Was tun, wenn einen die Grippe niederstreckt und man mehrere Tage lang im Bett bleiben muss? Haushaltsexpertin Rita Hämmerle erinnert uns mit ihren Tipps an bewährte Hausmittel bei Krankheiten.

Sendehinweis:

„Bodenseemagazin“, 23.2.2016, ORF Radio Vorarlberg

Eine starke Erkältung dauert ohne Medikamente sieben Tage und mit Medikamenten eine Woche, sagt so mancher Hausarzt. Und tatsächlich ist es so, dass wir meistens nur etwas gegen die Symptome tun können, bis sich unser Immunsystem gegen die Viren oder Bakterien verteidigt hat. Dafür braucht es selten teure Medikamente, denn oft haben wir alles Nötige bereits in der Küche.

Topfenwickel gegen Husten

Haushaltsexpertin Rita Hämmerle macht sich bei Husten einen Topfenwickel. Dazu gibt sie etwas Topfen auf ein Geschirrtuch, klappt das Geschirrtuch zusammen und legt es dem Kranken dann auf die Brust, wo es einige Stunden lang liegen soll. Das Tuch könne man auch über Nacht auflegen, dann sollte man aber zusätzlich einen Schal verwenden, damit es warm bleibt.

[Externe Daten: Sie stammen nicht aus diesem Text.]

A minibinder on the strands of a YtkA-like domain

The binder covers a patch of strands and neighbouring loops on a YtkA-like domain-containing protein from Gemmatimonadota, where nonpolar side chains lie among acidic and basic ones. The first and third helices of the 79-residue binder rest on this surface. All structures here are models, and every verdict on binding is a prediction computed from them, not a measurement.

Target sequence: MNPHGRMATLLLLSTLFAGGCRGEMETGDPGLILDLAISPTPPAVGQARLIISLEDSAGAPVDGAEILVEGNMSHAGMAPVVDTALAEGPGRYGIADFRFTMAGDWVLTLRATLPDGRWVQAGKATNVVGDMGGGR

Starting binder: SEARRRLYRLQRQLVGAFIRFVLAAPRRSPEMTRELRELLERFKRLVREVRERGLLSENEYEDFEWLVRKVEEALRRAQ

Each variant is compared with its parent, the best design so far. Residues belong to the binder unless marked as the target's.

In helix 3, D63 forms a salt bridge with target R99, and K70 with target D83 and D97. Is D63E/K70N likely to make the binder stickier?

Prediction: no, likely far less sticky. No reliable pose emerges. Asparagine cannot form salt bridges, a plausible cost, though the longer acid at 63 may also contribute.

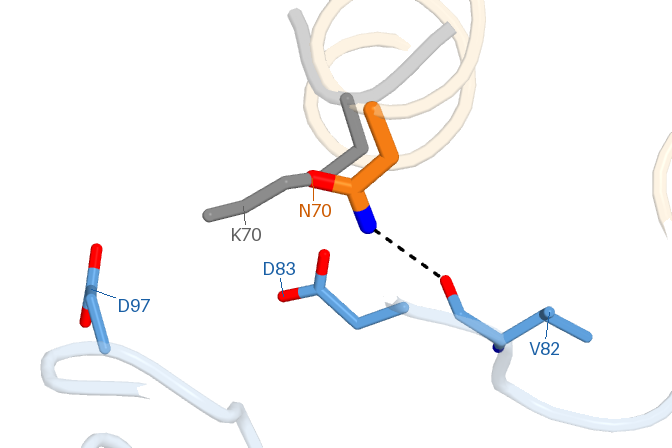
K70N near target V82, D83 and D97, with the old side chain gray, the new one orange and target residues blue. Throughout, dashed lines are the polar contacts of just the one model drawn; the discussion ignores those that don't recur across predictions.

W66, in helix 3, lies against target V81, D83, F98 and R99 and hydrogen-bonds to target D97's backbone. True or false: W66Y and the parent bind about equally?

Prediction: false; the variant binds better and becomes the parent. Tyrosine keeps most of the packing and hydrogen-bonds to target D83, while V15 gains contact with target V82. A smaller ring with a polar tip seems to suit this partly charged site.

Topfenwickel verwendet Hämmerle übrigens deshalb, weil Topfen die Entzündung aus dem Körper zieht. Sie helfen auch bei Gelenksentzündungen und einem leichten Sonnenbrand.

Rita Hämmerle

Sigi Hämmerle

Rita Hämmerle

Essigwickel gegen Fieber

Wenn das Fieber nicht zu hoch ist, im Anfangsstadium also, ist der Essigwickel ein wirksames Mittel. Hämmerle verwendet dafür kaltes - aber nicht eiskaltes - Essigwasser. In diesem Wasser tunkt sie ein Tuch, windet es aus, umwickelt den Waden und legt noch ein Handtuch darüber.

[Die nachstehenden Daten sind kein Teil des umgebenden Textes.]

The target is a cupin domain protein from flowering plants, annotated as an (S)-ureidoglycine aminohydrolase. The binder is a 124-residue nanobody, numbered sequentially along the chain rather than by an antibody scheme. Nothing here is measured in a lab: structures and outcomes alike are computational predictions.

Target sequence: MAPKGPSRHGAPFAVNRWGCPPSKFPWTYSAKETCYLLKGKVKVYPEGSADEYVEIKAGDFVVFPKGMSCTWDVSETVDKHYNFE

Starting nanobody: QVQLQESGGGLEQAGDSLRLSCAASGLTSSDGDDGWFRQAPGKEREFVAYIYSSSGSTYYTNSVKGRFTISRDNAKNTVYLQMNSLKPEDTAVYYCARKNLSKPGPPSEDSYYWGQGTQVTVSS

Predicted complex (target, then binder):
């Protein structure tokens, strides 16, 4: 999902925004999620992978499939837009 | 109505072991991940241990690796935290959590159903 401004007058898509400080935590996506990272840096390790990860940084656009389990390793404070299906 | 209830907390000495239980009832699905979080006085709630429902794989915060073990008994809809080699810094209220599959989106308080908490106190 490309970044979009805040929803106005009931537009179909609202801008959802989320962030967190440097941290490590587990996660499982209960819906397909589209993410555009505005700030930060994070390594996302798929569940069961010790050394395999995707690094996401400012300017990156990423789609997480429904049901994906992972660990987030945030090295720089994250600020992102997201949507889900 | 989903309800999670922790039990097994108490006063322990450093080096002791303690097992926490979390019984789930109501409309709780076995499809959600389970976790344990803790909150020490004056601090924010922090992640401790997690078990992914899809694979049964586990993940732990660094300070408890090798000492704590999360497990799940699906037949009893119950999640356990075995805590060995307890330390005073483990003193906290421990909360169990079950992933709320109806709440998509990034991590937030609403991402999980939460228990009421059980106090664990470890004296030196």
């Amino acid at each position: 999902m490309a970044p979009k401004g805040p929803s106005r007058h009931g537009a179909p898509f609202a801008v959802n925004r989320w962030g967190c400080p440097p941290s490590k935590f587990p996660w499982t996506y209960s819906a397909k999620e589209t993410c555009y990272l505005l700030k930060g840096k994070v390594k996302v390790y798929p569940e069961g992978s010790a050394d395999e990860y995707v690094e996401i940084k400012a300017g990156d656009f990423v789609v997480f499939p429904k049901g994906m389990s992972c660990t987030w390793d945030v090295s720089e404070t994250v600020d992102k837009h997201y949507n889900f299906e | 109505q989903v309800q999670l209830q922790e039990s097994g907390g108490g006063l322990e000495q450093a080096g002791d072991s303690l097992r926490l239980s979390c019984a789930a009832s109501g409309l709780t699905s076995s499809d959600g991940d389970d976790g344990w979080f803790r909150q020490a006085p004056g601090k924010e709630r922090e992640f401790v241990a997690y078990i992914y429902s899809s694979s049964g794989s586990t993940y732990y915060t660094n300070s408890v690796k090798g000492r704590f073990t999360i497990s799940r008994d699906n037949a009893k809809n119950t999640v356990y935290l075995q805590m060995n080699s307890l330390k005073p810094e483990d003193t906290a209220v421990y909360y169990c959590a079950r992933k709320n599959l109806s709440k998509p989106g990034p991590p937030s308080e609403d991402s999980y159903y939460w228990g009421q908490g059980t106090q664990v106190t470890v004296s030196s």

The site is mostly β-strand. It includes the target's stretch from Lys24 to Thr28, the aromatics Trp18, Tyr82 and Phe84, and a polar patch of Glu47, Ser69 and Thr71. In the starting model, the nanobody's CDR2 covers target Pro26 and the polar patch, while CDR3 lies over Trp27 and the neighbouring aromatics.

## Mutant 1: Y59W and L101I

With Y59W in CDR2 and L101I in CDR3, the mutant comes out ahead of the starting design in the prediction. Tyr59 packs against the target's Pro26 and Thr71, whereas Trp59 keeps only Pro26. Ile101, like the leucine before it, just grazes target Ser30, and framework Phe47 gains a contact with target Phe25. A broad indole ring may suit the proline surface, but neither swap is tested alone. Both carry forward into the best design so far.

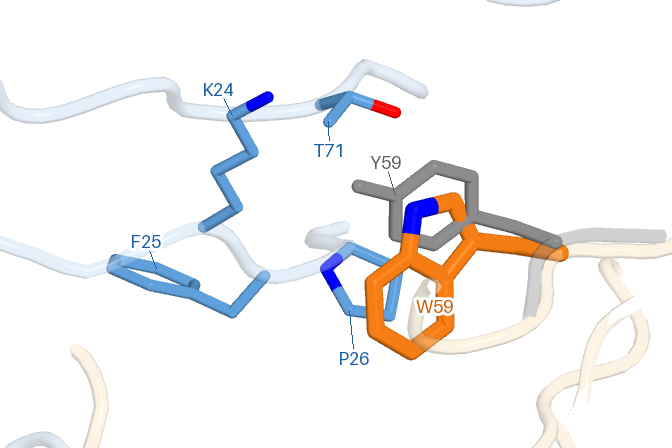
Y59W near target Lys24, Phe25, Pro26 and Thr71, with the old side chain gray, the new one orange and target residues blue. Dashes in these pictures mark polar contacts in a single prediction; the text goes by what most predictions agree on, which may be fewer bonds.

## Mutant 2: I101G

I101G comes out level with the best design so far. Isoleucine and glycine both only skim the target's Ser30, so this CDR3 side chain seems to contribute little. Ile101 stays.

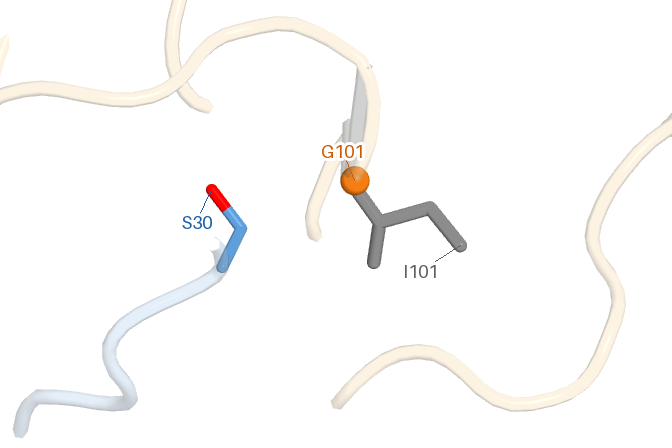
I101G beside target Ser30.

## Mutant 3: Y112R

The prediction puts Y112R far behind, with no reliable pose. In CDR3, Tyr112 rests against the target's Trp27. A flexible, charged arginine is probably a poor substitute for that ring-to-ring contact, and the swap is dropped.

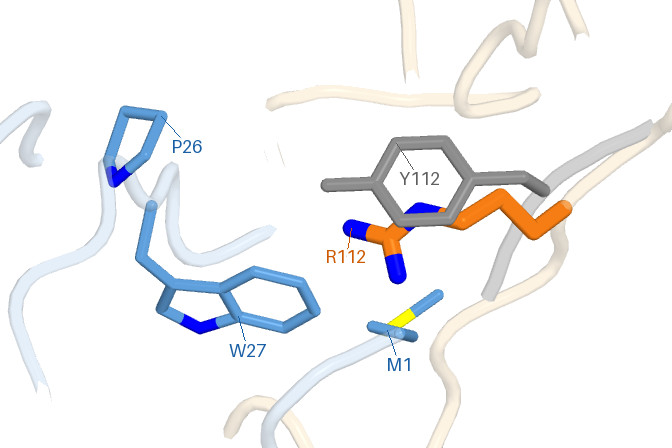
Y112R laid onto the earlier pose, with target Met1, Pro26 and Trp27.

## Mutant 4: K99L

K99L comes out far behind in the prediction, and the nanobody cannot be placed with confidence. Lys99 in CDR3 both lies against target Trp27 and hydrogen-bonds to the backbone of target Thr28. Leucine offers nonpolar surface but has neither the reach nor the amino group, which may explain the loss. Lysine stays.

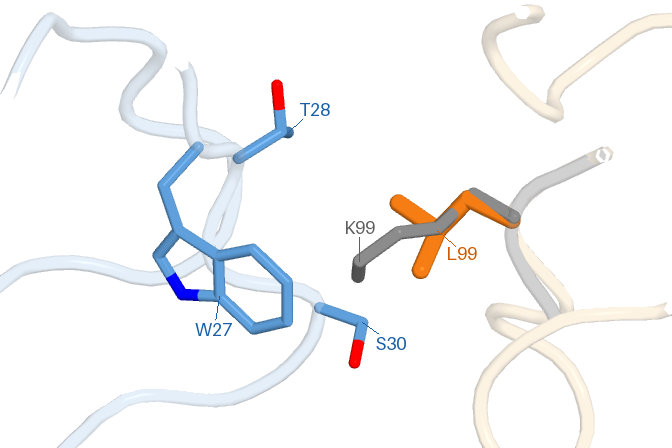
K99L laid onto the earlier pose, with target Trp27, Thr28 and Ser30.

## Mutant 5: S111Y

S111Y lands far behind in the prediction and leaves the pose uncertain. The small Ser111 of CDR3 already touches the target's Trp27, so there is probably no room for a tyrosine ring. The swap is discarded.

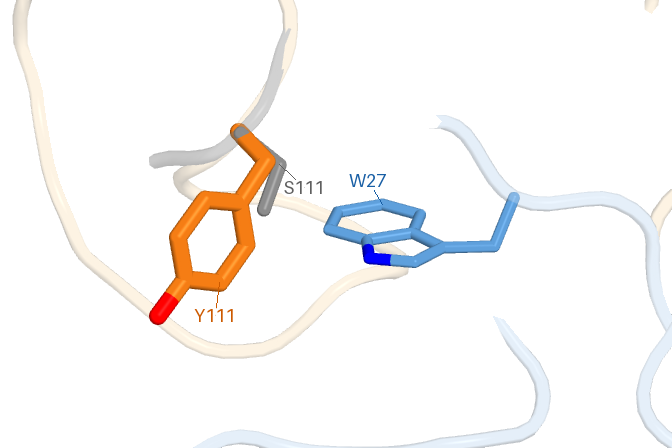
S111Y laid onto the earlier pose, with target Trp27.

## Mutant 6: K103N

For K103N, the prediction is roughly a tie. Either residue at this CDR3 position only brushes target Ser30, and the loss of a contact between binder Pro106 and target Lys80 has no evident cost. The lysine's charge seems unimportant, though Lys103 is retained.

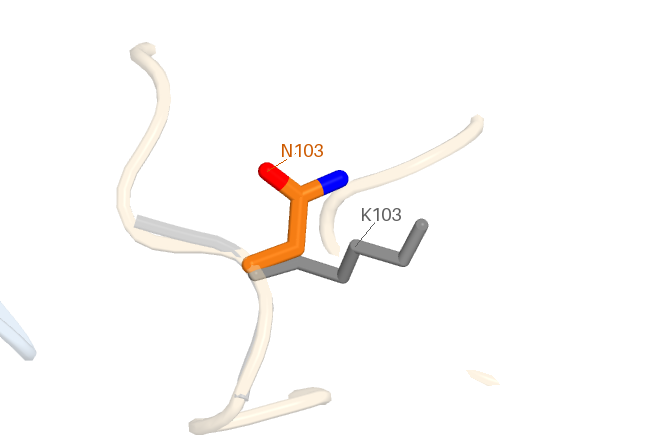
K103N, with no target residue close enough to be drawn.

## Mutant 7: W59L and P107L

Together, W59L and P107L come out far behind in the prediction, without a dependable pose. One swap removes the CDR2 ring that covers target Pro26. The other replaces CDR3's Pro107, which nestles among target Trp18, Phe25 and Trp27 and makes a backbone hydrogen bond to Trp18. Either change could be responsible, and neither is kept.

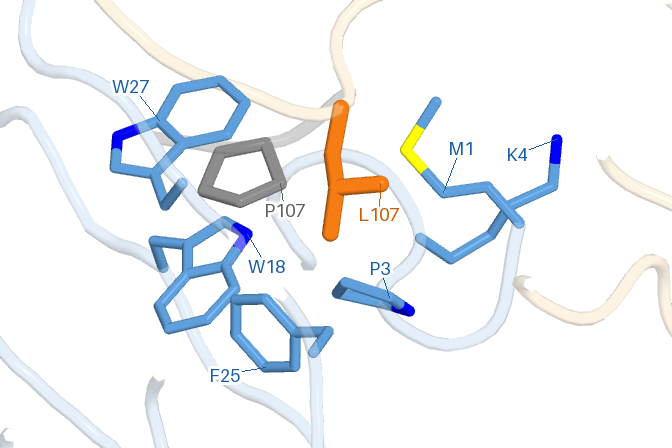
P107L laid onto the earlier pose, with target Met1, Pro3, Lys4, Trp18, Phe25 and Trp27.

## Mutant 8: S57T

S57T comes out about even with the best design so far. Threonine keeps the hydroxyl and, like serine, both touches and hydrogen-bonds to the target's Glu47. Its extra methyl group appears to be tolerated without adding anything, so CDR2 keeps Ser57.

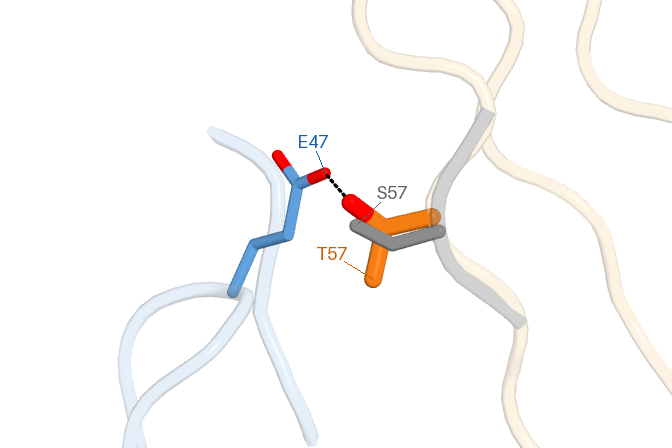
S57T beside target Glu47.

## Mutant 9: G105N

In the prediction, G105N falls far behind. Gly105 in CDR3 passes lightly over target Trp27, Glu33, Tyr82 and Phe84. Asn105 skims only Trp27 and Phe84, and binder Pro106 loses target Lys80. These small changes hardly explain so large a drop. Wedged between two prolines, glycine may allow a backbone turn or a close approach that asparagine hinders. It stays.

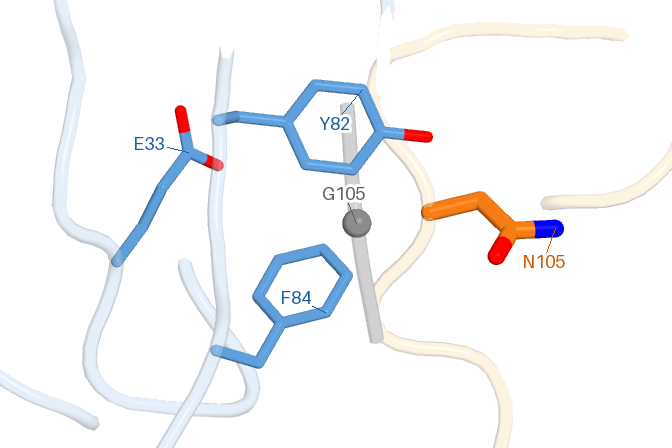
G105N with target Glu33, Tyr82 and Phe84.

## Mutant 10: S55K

Danach soll sich der Kranke hinlegen und zudecken. Ein halbe Stunde soll der Wickel mindestens draufbleiben, das ziehe das Fieber, sagt Hämmerle.

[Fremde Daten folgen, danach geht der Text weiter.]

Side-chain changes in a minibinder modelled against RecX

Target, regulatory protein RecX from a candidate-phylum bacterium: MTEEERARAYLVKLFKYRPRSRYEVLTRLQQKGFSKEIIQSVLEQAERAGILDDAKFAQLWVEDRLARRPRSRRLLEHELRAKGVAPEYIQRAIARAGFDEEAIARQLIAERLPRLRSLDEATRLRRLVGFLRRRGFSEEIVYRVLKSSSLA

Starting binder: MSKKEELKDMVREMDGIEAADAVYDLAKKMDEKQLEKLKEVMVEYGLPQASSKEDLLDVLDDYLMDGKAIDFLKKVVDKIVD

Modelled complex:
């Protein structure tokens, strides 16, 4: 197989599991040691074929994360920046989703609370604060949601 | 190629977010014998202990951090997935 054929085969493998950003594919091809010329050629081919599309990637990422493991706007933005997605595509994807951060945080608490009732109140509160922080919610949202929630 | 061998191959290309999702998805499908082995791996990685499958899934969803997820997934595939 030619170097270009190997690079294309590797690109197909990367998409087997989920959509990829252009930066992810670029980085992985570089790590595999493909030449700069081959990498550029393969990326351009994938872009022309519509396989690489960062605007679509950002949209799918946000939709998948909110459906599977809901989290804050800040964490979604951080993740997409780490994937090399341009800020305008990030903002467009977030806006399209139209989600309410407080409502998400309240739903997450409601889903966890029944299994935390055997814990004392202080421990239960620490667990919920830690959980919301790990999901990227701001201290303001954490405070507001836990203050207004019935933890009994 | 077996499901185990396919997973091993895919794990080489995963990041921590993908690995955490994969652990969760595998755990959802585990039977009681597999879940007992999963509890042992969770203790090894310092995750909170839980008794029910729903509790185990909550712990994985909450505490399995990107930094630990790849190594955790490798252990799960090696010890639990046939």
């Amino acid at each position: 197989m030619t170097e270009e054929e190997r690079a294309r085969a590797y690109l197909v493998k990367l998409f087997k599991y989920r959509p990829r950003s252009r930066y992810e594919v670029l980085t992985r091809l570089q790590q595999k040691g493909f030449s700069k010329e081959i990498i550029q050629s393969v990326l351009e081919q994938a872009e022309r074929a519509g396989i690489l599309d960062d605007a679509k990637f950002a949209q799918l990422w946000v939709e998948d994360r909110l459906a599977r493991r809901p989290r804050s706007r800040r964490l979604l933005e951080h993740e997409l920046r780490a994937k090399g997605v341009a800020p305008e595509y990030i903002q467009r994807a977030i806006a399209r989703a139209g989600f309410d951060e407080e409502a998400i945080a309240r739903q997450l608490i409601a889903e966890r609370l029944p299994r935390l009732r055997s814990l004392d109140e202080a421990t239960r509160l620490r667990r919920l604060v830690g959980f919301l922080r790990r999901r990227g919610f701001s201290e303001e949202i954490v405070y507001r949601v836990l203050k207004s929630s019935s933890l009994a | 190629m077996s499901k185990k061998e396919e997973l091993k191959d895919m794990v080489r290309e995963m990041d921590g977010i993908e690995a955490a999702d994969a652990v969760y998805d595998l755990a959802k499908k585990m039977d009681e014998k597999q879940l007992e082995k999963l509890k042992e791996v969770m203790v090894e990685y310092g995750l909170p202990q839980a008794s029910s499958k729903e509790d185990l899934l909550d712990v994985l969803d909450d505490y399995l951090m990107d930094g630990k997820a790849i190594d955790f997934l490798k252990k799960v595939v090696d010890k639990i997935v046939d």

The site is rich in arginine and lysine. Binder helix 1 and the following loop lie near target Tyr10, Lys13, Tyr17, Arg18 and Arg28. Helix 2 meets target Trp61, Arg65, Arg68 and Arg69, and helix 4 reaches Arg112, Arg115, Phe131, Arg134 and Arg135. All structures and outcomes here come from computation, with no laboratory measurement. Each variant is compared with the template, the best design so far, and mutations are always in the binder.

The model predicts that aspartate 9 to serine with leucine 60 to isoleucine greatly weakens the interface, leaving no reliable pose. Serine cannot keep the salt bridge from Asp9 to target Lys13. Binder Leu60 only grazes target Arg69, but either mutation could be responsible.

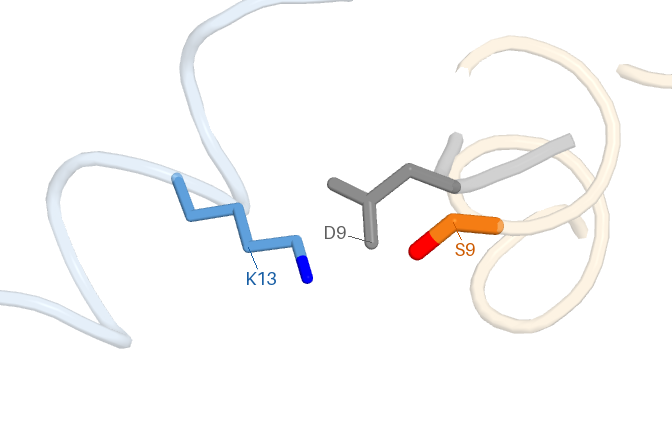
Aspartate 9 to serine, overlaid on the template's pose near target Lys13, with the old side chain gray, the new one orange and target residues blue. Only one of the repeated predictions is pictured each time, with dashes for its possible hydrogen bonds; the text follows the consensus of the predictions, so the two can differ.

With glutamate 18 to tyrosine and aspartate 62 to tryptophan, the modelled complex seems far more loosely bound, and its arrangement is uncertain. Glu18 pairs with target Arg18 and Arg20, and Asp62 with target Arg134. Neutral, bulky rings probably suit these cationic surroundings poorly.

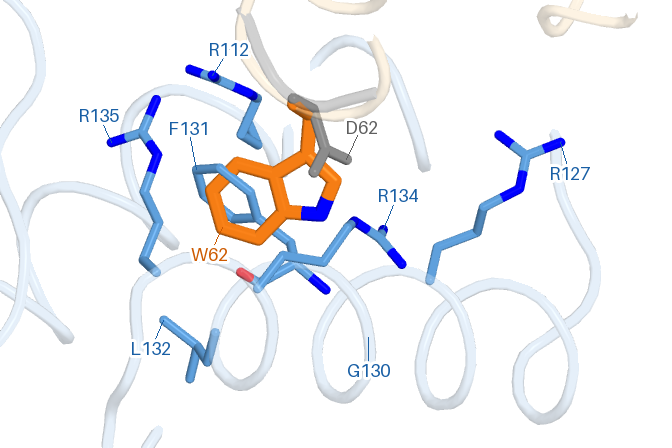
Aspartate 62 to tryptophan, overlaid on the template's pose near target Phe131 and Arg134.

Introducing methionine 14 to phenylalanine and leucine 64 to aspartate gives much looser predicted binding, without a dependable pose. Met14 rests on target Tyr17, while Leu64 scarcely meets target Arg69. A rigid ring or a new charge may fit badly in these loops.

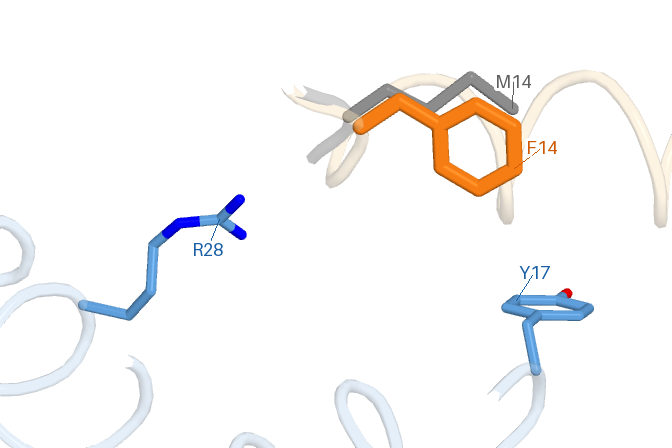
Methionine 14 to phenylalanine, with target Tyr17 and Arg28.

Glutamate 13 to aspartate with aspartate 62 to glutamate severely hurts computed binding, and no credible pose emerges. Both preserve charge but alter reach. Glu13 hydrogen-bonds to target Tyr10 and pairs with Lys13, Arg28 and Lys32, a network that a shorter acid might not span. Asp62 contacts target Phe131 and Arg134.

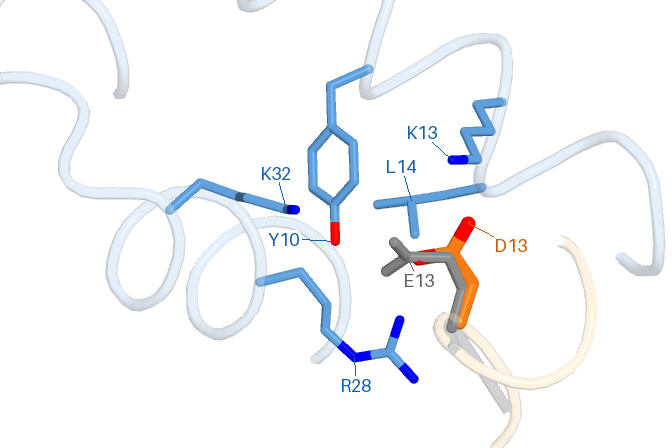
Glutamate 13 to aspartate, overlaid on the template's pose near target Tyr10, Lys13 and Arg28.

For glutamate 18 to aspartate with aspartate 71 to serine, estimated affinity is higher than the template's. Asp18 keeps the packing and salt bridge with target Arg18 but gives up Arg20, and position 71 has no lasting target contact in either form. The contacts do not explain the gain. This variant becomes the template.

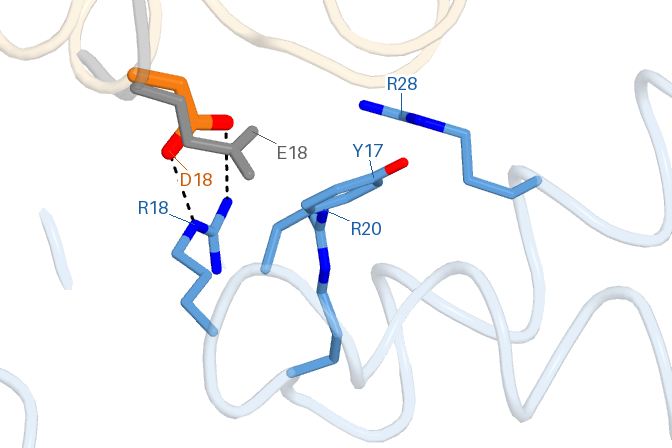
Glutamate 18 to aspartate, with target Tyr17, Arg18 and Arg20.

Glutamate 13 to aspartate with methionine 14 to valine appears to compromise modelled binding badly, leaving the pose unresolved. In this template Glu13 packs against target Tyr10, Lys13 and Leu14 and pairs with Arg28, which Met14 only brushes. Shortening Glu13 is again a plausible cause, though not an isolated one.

Zitronenwickel gegen Halsweh und Husten

Zitronen unterstützen das Abschwellen von entzündetem Gewebe und wirken kühlend, sind also auch hilfreich im Kampf gegen Halsweh oder Husten. Hämmerle schneidet die Zitronen in Scheiben, legt sie auf ein Tuch und faltet es zusammen. Dann soll man auf das Tuch drücken, damit der Saft herausläuft. Das Tuch soll man laut Hämmerle auf der Brust liegen lassen, bis es unangenehm wird.

Kartoffelwickel gegen Schmerzen

Kartoffelwickel wirken schmerzlindernd und wärmen stark. Sie sind also gut bei allen Beschwerden, die Wärme brauchen - etwa Halsschmerzen, Kopfschmerzen wegen Verspannungen oder Rückenschmerzen.

Dazu kocht Hämmerle die Kartoffeln weich und verdrückt sie dann. Anschließend legt sie die Kartoffeln auf ein Geschirr- oder Baumwolltuch und legt es auf. Das Tuch soll man erst abnehmen, wenn es abgekühlt ist. Man könne auch zusätzlich ein Wolltuch darüberlegen, damit der Wickel länger warm bleibt, sagt Hämmerle.

So ein Wickel kann im Anfangsstadium einer Krankheit hilfreich sein. Wenn nach ein oder zwei Tagen aber immer noch keine Besserung zu spüren ist, muss man natürlich einen Arzt aufsuchen.